Er wurde in den letzten Kriegsmonaten noch eingezogen. Und vielleicht glaubte er auch an das Falsche, so wie Millionen andere in seinem Alter. Aber was zählt? Seine gereifte Haltung gegen den Krieg, für ein Miteinander als Weltbürger? Er selbst sah sich nicht als Weltstar, sondern als Weltbürger. Er hat stets das internationale verkörpert.

 

Szenenwechsel

Am Anfang ihres neuen Buchs „Doch noch ein neuer Tag“ steht eine Triggerwarnung. Warum?

Diese Triggerwarnung ist berechtigt, da wir ein Tabuthema vertiefen. Dieses Tabuthema kann Menschen in einer labilen, seelischen Verfassung zurückwerfen in die alten Krisen. Doch dieses Buch möchte genau das Gegenteil erreichen. Es möchte jene Menschen in den Krisen ansprechen und sie zum Leben ermutigen.

 

Wie kam es zum Treffen mit der Protagonistin Alexandra?

Alexandra schrieb mich vor zwei Jahren an, erzählte von ihrer Geschichte und regte die Idee an, dass wir darüber ein Buch schreiben. So lernte ich sie kennen. Ich war überzeugt von ihrer Geschichte, und es war wunderbar, dass sie sich so lange Zeit in ihrem Leben von mir als Journalisten begleiten ließ.

 

Warum wählten Sie als Buch-Thema die Auseinandersetzung mit dem Thema „Depression“?
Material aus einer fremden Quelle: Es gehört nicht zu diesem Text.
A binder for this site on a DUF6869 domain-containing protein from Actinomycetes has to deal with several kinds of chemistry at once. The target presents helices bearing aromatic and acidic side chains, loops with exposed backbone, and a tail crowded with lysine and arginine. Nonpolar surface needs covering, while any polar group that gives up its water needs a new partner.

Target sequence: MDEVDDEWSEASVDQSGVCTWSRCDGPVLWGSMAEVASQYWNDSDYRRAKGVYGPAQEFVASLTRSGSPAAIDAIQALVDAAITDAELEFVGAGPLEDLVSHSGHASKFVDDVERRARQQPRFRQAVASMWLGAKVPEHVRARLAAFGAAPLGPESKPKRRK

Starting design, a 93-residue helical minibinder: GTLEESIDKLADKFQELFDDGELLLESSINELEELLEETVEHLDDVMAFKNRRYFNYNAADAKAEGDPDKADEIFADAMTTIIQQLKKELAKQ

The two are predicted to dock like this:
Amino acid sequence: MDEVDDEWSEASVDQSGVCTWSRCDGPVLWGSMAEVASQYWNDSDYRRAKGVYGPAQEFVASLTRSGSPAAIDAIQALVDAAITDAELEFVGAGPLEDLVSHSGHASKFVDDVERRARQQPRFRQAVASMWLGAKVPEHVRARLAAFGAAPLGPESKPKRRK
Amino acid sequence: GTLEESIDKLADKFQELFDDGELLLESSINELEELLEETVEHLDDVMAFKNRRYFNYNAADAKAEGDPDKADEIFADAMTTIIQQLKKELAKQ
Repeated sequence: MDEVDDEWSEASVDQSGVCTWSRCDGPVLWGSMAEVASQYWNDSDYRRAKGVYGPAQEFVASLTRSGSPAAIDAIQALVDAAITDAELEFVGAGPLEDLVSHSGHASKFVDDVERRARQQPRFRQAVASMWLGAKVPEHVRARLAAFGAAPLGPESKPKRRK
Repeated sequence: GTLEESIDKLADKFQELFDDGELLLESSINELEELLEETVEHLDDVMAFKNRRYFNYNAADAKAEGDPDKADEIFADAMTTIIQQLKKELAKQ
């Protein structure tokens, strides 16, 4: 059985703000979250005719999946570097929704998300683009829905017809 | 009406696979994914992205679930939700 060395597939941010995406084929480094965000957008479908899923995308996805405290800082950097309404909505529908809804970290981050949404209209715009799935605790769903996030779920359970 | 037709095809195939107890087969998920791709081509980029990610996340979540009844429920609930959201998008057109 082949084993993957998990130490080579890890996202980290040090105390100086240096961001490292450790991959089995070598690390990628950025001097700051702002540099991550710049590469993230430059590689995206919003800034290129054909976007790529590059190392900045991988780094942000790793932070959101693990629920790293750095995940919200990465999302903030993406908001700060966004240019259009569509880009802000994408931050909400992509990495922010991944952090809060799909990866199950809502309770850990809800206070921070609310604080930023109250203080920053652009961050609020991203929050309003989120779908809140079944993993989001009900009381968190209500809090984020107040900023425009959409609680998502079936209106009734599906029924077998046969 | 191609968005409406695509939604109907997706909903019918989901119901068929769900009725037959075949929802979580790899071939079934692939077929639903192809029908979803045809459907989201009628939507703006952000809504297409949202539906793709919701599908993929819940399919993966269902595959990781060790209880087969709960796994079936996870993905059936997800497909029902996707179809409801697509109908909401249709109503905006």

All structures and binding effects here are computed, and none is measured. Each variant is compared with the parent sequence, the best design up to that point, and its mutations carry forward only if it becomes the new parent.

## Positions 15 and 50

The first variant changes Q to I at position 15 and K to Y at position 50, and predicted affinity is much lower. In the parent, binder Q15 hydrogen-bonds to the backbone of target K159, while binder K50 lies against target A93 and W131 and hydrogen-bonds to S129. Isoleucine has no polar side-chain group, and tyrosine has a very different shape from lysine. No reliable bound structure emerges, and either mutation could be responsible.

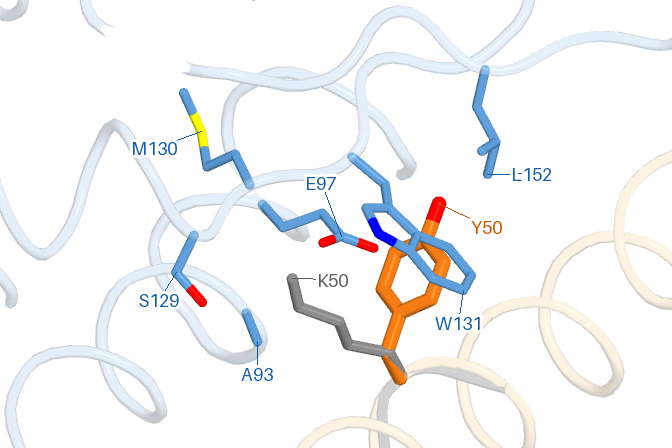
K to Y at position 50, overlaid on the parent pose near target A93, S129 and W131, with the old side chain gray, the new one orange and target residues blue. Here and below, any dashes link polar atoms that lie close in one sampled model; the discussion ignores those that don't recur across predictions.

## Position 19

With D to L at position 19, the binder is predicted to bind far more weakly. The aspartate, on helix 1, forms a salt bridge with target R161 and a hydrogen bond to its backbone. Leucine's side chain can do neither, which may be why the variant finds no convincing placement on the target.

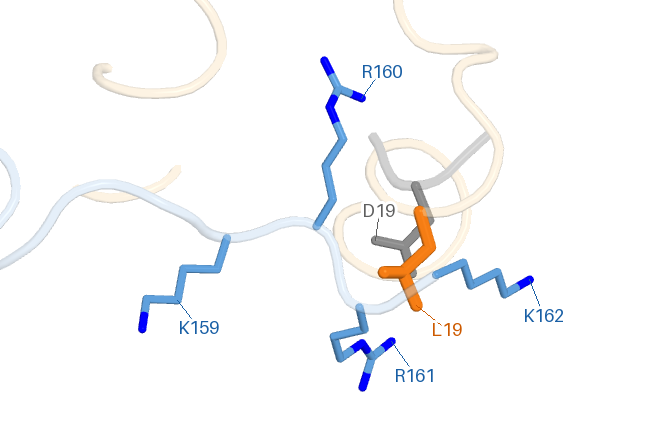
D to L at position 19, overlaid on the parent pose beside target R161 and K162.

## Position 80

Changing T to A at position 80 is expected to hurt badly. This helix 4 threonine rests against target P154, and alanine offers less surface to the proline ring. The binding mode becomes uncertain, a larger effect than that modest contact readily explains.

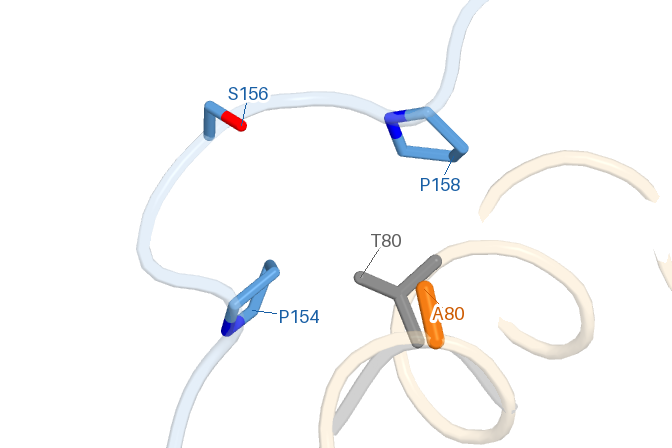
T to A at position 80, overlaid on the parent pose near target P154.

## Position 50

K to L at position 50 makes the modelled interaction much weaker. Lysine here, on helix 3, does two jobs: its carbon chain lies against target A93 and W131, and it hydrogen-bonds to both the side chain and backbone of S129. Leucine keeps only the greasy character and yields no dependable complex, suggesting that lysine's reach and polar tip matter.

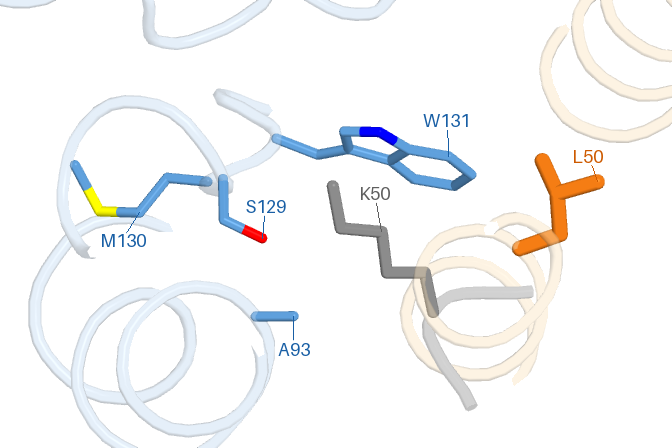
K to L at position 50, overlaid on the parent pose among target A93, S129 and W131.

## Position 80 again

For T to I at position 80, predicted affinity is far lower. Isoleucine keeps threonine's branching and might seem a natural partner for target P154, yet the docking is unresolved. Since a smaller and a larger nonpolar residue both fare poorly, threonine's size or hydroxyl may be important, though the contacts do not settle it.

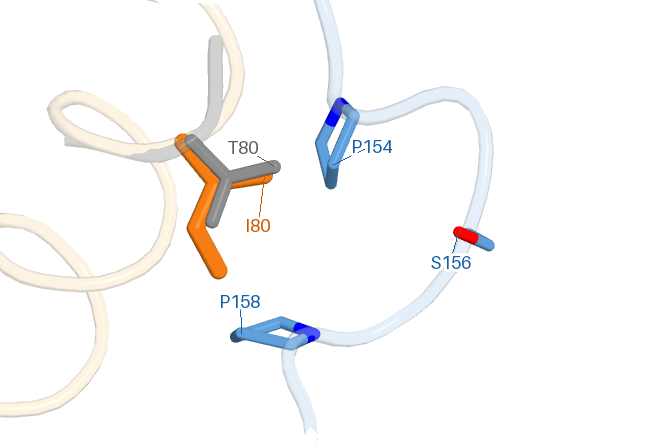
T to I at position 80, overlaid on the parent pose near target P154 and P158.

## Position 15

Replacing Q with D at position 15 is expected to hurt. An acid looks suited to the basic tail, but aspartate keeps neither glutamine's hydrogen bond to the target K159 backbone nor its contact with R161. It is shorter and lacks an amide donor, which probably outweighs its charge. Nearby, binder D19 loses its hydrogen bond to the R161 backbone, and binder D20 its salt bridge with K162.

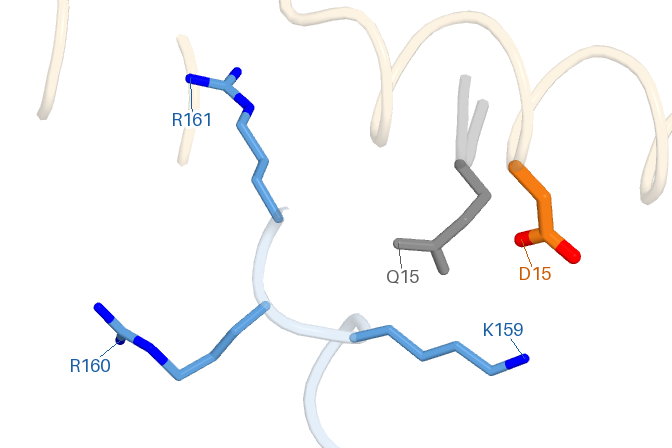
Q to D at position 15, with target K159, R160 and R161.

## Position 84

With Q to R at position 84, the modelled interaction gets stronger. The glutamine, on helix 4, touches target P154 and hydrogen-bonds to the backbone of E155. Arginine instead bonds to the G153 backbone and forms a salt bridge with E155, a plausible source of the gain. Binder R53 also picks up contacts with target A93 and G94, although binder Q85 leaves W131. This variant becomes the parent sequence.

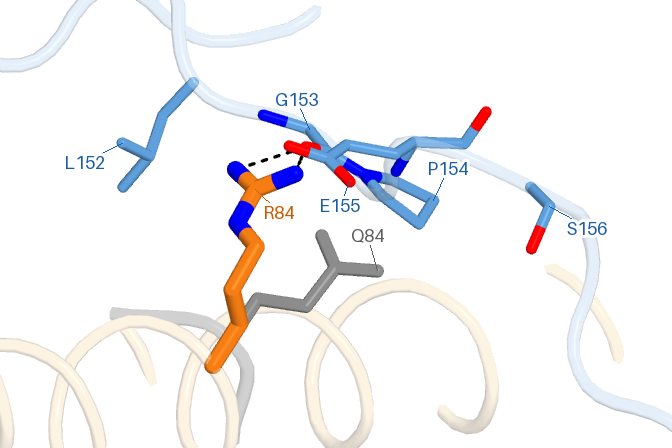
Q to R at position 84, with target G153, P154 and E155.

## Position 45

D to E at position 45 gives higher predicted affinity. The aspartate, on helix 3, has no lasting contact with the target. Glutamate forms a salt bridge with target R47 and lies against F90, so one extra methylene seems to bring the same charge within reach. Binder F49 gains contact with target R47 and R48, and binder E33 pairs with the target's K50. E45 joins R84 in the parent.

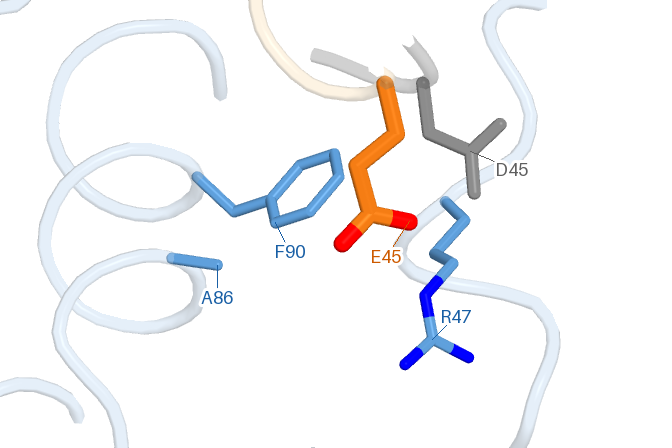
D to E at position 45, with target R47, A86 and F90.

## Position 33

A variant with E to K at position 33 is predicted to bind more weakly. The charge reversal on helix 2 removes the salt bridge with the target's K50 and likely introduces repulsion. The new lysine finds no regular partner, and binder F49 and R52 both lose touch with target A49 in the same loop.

Weil die häufigste Todesursache in Alexandras Generation der 20- bis 30-Jährigen der Suizid ist. Depressive junge Menschen nehmen sich das Leben. Das ist ein Zeit-Phänomen. Dem wollten Alexandra und ich uns stellen. Wir wollten Mut machen, dagegen anzugehen, nicht aufzugeben.

 

Was gibt es über die Unterschiede in der persönlichen Wahrnehmung zu kommunizieren? Was macht eine Biografie mit einem Autor, was ein Buch über Selbstmord und Depression?
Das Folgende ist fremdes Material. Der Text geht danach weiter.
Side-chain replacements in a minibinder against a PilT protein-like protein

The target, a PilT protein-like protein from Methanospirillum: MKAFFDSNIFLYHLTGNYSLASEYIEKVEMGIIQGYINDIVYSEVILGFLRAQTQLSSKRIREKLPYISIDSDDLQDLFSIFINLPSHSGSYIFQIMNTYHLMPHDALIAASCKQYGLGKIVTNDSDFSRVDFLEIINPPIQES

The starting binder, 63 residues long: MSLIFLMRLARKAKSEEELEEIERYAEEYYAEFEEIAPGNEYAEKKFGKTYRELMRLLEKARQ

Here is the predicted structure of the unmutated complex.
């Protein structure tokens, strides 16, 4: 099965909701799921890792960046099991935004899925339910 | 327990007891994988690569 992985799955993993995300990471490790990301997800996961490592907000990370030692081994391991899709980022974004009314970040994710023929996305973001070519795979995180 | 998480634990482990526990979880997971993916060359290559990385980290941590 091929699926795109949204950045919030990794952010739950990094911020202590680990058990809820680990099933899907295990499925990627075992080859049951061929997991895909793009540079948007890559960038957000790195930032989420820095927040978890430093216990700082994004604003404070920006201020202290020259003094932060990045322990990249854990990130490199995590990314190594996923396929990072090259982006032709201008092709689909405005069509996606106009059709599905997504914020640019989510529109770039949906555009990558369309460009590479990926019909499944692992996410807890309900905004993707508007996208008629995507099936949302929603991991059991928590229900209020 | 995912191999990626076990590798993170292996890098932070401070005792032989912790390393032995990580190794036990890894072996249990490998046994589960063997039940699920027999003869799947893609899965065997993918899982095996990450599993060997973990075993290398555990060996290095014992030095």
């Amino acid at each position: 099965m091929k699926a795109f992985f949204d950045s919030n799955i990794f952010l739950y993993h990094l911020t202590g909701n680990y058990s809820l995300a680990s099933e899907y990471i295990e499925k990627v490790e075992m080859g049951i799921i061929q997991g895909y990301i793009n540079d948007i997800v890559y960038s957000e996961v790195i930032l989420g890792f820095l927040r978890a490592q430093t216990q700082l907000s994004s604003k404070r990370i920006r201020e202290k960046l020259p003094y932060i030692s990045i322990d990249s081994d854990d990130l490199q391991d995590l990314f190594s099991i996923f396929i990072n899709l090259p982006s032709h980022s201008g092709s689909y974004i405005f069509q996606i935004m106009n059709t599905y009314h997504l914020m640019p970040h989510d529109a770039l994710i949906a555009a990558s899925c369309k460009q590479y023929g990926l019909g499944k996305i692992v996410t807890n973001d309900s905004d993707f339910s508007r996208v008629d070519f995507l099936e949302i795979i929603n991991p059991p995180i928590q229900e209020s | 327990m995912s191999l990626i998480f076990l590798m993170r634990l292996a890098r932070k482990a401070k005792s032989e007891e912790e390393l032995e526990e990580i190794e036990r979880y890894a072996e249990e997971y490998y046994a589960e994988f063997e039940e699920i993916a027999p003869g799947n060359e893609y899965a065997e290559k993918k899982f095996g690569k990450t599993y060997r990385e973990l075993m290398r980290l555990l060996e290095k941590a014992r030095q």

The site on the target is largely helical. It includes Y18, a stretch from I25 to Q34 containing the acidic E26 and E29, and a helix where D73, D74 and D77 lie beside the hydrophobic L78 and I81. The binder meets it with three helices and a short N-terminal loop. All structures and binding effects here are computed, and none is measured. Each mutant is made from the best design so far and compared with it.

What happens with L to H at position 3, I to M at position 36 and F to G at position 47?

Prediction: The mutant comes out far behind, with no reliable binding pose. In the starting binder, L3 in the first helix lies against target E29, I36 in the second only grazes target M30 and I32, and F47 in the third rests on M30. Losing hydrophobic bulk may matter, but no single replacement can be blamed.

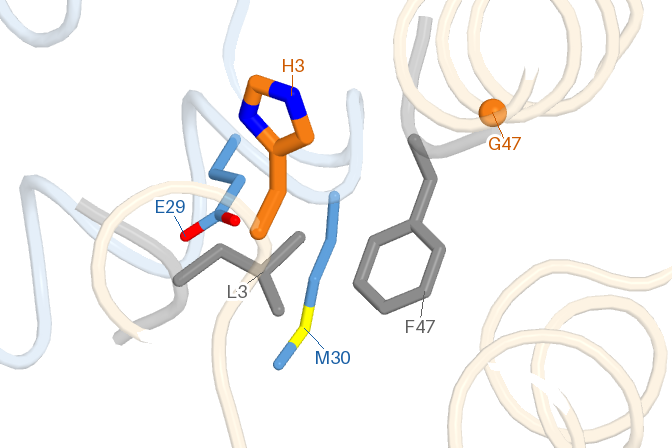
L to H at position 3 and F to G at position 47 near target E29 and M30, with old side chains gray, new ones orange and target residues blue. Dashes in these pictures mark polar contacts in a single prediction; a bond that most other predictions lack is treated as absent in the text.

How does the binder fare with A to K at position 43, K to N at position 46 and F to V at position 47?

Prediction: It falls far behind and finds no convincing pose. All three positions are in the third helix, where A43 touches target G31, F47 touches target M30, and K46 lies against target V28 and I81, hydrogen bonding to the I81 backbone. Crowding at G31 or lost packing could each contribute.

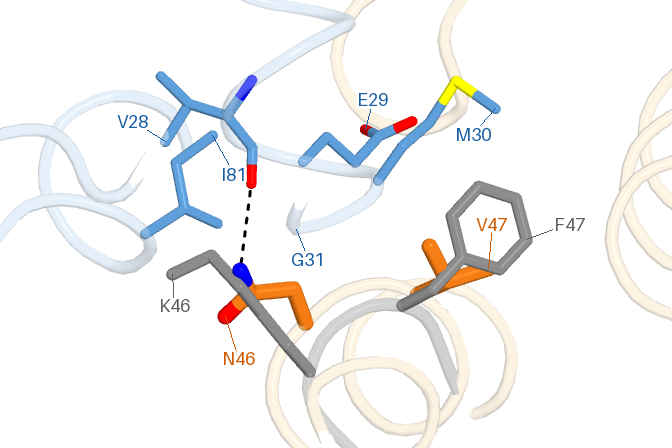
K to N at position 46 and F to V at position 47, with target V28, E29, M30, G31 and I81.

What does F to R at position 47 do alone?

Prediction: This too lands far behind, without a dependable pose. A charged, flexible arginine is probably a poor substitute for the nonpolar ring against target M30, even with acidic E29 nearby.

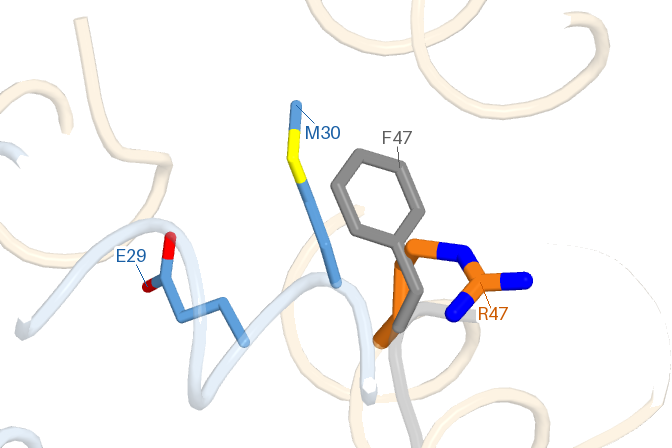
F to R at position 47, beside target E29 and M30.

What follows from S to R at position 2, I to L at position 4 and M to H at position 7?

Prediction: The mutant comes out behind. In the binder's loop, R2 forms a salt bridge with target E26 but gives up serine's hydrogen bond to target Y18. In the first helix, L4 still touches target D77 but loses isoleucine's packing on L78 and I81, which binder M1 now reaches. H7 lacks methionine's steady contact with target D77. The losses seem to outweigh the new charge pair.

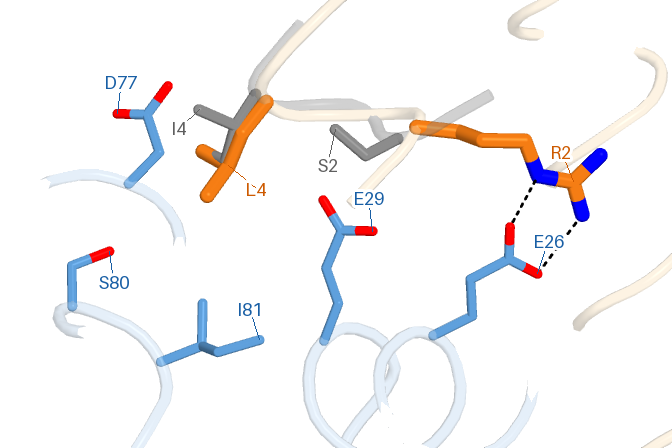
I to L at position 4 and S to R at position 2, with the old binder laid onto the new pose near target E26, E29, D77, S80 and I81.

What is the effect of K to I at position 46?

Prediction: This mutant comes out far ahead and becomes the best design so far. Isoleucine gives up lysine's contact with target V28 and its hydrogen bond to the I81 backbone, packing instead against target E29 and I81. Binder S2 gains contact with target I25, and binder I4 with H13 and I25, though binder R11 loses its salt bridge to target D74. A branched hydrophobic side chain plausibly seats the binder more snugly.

Alexandras Geschichte hat mich für diesen Grenzbereich, in dem sich einige Menschen befinden, einmal mehr sensibilisiert. Ich glaube, dass wir uns diesem Bereich stellen müssen, dass wir noch viel mehr Empathie empfinden müssen. Für die Menschen, die aus dem Leben gehen wollen, die hier nichts mehr hält, möchte dieses Buch die Sinne schärfen für diesen dunklen Bereich des Lebens. Und es möchte Mut machen, zurückzukehren, in den strahlend hellen Teil unseres Lebens.

 

Veranstaltungsdetails

Die Lesung aus der Biografie von Mario Adorf am Sonntag, 3. Mai, beginnt um 18 Uhr. Es wird ein Eintrittsgeld erhoben. Der Besuch der Veranstaltung „Doch noch ein neuer Tag“ am Montag, 4. Mai, beginnt um 19.30 Uhr und ist kostenfrei, Spenden werden erbeten.